### Records from a data collection
==========
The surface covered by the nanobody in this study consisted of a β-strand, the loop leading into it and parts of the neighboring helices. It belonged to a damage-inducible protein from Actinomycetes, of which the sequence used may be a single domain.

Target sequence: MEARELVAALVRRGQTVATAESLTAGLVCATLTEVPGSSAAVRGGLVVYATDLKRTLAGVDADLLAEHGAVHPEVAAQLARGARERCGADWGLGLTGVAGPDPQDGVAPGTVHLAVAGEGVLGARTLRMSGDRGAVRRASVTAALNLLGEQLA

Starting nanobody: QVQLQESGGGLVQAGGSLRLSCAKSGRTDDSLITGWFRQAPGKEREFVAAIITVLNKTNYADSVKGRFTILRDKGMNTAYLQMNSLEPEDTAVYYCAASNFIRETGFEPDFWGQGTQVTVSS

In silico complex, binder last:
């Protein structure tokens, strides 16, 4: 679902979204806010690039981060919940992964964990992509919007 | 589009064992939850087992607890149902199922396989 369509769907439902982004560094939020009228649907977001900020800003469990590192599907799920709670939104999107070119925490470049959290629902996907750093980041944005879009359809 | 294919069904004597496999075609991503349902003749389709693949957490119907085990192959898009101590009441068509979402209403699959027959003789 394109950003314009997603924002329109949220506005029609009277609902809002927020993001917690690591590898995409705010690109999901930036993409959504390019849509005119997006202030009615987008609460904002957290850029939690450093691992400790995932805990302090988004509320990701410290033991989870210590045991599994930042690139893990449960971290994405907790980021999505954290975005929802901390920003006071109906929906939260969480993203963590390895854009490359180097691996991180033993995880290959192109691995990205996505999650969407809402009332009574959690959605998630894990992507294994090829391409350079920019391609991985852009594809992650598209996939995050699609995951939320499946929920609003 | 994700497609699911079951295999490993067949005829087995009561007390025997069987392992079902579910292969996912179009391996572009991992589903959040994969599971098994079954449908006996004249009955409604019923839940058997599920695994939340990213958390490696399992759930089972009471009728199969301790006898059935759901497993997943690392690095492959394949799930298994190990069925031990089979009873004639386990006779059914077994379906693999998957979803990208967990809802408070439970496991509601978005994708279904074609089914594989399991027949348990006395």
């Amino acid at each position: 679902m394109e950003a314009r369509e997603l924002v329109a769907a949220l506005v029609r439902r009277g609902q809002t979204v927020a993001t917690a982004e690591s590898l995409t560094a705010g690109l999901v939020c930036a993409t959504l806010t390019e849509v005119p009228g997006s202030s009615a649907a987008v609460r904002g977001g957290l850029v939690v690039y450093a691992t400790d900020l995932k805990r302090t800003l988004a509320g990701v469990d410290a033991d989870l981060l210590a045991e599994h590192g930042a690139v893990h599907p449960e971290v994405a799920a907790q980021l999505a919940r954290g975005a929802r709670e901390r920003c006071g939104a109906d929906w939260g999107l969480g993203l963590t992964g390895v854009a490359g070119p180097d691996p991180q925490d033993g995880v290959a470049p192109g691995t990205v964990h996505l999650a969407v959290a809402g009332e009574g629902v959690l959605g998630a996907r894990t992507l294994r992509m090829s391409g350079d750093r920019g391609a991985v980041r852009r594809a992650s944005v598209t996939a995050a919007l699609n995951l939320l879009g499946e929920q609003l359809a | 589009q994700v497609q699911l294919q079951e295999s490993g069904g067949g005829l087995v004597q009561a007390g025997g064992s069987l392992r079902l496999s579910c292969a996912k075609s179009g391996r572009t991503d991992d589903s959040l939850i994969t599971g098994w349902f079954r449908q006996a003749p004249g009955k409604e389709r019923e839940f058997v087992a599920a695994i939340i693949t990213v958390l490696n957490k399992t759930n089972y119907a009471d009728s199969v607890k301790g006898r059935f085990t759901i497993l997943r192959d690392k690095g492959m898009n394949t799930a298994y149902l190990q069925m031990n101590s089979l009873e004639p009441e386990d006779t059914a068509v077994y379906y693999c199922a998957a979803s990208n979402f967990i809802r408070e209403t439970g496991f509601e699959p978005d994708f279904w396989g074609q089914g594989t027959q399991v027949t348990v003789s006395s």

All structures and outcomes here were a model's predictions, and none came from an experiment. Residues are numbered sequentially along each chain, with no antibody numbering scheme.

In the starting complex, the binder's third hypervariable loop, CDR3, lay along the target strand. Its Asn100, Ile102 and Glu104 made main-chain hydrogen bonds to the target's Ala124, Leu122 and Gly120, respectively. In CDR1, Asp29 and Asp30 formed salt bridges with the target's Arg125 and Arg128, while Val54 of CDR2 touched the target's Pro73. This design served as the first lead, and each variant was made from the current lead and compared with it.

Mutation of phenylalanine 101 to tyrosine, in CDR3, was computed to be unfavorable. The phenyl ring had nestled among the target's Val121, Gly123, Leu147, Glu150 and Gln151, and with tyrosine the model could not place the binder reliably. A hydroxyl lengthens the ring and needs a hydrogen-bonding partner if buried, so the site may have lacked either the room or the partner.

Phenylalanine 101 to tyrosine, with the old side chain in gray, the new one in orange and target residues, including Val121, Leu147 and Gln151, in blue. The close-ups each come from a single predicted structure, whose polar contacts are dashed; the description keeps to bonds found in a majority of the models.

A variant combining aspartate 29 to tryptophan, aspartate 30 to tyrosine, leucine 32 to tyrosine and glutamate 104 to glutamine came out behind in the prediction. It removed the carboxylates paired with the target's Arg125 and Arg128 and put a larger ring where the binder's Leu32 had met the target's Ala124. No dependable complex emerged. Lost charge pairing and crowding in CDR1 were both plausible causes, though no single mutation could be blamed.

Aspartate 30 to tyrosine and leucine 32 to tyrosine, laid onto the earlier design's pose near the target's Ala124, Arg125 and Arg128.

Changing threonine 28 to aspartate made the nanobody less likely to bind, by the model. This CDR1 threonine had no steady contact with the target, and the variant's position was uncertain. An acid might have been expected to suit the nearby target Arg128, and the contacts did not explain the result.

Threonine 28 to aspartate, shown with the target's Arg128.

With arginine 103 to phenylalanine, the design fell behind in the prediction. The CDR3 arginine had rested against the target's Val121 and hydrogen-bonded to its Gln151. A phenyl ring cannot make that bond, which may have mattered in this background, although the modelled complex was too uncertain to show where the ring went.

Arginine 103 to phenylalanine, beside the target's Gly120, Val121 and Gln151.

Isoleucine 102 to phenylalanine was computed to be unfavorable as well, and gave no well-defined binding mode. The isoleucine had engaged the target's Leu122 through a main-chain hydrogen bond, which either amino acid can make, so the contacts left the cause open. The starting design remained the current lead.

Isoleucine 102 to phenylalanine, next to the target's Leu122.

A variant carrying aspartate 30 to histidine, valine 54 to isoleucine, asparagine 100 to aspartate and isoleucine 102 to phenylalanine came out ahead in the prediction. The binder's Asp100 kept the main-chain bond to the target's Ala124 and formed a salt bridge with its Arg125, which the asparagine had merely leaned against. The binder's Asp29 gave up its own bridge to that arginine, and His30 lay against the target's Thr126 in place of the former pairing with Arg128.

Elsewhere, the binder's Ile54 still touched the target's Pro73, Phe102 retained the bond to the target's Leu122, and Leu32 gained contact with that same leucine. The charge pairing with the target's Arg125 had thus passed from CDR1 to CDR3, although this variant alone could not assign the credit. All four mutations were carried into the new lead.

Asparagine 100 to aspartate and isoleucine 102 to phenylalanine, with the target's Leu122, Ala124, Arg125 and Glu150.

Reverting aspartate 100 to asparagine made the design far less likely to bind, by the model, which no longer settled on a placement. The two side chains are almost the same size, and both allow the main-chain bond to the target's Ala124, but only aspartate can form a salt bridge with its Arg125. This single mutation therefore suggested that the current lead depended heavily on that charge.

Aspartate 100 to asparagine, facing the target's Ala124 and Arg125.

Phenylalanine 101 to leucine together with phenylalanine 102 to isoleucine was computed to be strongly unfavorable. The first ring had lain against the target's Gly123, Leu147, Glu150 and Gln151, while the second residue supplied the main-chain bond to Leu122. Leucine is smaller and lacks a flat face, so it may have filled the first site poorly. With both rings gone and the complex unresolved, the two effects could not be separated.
==========
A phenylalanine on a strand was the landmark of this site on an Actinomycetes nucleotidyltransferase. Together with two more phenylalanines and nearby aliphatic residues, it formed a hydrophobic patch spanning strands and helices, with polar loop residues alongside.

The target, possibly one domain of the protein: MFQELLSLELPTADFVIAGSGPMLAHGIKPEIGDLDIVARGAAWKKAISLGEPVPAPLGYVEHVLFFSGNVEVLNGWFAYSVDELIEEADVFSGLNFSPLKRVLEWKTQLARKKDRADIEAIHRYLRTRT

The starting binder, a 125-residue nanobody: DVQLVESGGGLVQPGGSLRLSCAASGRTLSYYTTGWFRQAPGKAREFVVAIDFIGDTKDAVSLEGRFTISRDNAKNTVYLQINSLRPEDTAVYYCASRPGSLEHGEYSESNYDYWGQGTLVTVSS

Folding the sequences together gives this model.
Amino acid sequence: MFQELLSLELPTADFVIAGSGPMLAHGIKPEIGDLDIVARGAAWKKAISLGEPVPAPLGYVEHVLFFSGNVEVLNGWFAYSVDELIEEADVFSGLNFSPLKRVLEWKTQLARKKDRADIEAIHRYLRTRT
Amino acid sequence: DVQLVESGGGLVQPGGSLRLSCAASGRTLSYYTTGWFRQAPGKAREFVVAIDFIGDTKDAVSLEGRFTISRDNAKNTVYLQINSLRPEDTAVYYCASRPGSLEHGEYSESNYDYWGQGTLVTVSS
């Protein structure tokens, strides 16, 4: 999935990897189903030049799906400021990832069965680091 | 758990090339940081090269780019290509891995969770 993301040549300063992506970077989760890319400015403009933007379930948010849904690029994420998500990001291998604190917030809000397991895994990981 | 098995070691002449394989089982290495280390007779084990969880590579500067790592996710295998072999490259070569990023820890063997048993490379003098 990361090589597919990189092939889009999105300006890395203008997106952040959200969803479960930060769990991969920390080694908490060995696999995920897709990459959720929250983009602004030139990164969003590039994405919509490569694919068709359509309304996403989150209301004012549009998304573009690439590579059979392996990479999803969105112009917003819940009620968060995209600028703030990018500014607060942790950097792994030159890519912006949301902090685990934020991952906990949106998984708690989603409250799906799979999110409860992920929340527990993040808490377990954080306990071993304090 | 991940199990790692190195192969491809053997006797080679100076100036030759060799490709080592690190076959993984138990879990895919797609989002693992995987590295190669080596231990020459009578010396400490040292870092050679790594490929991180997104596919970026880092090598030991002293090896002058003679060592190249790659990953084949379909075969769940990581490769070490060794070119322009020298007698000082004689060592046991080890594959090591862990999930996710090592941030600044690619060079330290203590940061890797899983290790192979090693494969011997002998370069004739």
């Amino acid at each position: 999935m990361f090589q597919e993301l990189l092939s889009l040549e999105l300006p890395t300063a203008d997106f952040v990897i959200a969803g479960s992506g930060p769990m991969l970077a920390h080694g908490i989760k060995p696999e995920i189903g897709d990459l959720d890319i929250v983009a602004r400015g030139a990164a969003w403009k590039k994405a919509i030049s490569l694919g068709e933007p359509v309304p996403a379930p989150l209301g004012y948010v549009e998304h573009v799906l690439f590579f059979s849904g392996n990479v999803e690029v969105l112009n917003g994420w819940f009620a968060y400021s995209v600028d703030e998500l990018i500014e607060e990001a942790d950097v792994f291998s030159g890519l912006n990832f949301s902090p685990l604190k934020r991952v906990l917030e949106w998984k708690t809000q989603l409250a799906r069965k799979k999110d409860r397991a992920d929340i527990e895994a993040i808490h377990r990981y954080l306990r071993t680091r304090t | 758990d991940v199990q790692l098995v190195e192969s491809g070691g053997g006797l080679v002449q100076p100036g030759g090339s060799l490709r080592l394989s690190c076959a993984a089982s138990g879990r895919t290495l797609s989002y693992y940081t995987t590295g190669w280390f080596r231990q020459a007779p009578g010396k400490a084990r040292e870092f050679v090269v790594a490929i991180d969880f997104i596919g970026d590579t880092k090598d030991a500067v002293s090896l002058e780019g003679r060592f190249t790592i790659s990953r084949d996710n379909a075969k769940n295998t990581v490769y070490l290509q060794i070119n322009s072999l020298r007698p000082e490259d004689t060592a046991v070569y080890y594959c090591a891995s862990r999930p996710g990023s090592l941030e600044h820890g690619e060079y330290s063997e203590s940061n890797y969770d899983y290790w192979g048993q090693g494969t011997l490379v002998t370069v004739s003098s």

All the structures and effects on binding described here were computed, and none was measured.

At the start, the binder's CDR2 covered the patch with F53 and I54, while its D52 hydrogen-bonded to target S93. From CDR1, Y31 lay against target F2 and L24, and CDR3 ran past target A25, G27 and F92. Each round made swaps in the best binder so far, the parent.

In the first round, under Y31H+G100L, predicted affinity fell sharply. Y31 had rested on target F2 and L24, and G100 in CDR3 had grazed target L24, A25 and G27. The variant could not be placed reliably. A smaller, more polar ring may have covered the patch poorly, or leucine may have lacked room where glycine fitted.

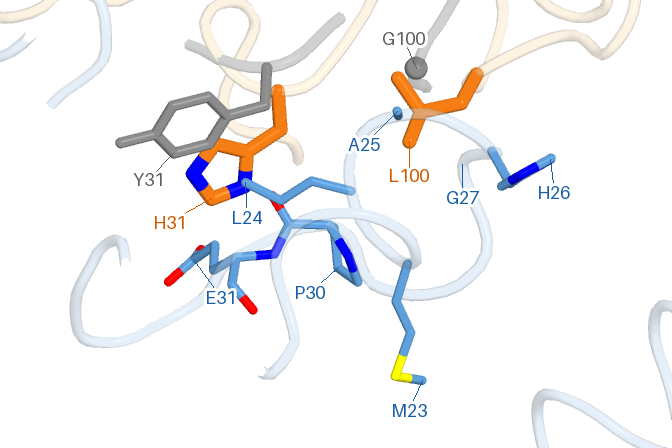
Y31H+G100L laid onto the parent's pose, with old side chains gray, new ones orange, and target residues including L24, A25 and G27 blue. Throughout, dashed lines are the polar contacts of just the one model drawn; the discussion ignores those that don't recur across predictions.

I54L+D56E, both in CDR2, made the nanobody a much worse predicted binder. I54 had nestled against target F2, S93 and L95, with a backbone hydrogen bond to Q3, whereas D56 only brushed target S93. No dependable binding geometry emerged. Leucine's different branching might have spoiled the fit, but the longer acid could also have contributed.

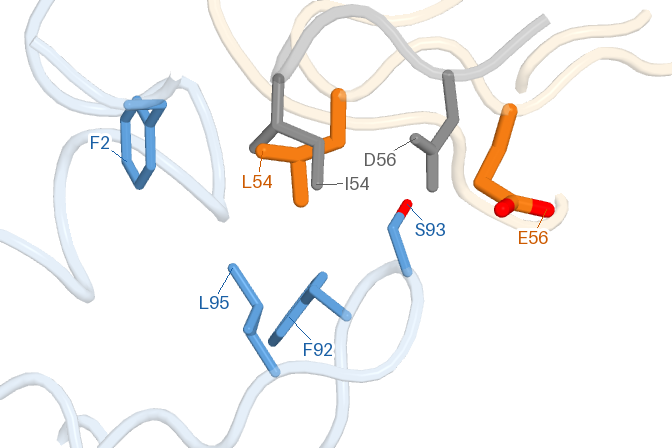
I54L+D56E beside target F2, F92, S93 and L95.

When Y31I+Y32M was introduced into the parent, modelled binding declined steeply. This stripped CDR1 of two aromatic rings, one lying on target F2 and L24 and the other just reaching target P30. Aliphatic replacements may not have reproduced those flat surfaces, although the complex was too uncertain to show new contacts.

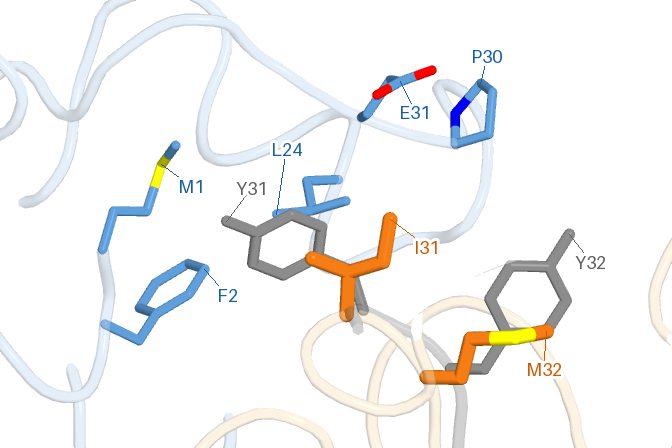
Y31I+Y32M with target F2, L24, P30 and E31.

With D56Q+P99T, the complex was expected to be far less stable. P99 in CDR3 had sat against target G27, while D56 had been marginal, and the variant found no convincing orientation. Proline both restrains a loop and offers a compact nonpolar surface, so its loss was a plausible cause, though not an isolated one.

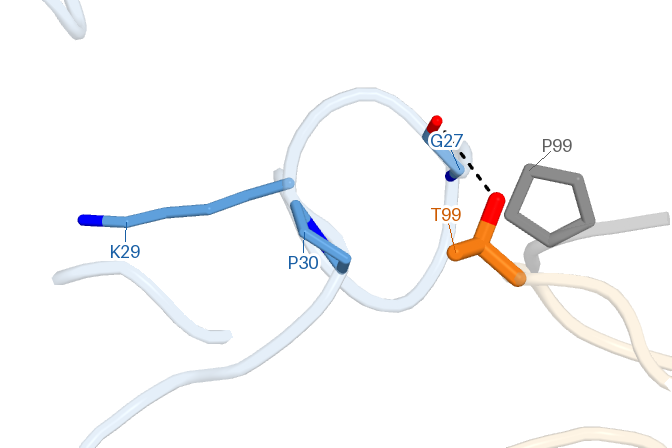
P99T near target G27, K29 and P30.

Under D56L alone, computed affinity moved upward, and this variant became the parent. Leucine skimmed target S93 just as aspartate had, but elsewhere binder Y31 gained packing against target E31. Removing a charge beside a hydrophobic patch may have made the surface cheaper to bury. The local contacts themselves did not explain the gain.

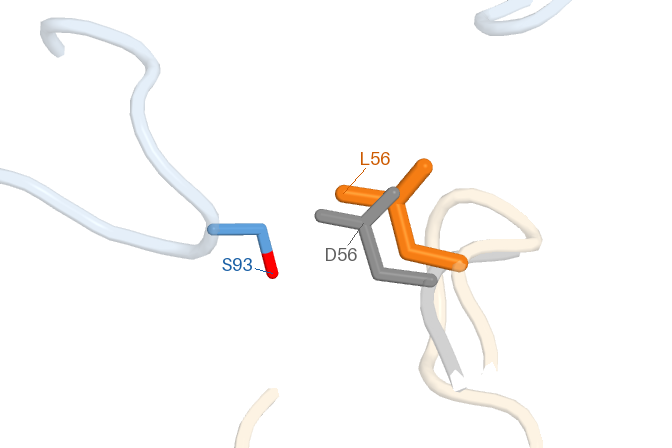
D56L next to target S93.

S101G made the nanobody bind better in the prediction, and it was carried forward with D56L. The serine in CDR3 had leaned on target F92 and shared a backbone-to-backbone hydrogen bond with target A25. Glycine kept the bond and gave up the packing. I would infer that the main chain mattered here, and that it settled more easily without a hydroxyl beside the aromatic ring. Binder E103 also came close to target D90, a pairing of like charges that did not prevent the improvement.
==========
Could you write out, exactly as they stand, only the lines above that begin at the line with "The surface covered" and stop after the line with "In silico complex, binder"?

The surface covered by the nanobody in this study consisted of a β-strand, the loop leading into it and parts of the neighboring helices. It belonged to a damage-inducible protein from Actinomycetes, of which the sequence used may be a single domain.

Target sequence: MEARELVAALVRRGQTVATAESLTAGLVCATLTEVPGSSAAVRGGLVVYATDLKRTLAGVDADLLAEHGAVHPEVAAQLARGARERCGADWGLGLTGVAGPDPQDGVAPGTVHLAVAGEGVLGARTLRMSGDRGAVRRASVTAALNLLGEQLA

Starting nanobody: QVQLQESGGGLVQAGGSLRLSCAKSGRTDDSLITGWFRQAPGKEREFVAAIITVLNKTNYADSVKGRFTILRDKGMNTAYLQMNSLEPEDTAVYYCAASNFIRETGFEPDFWGQGTQVTVSS

In silico complex, binder last:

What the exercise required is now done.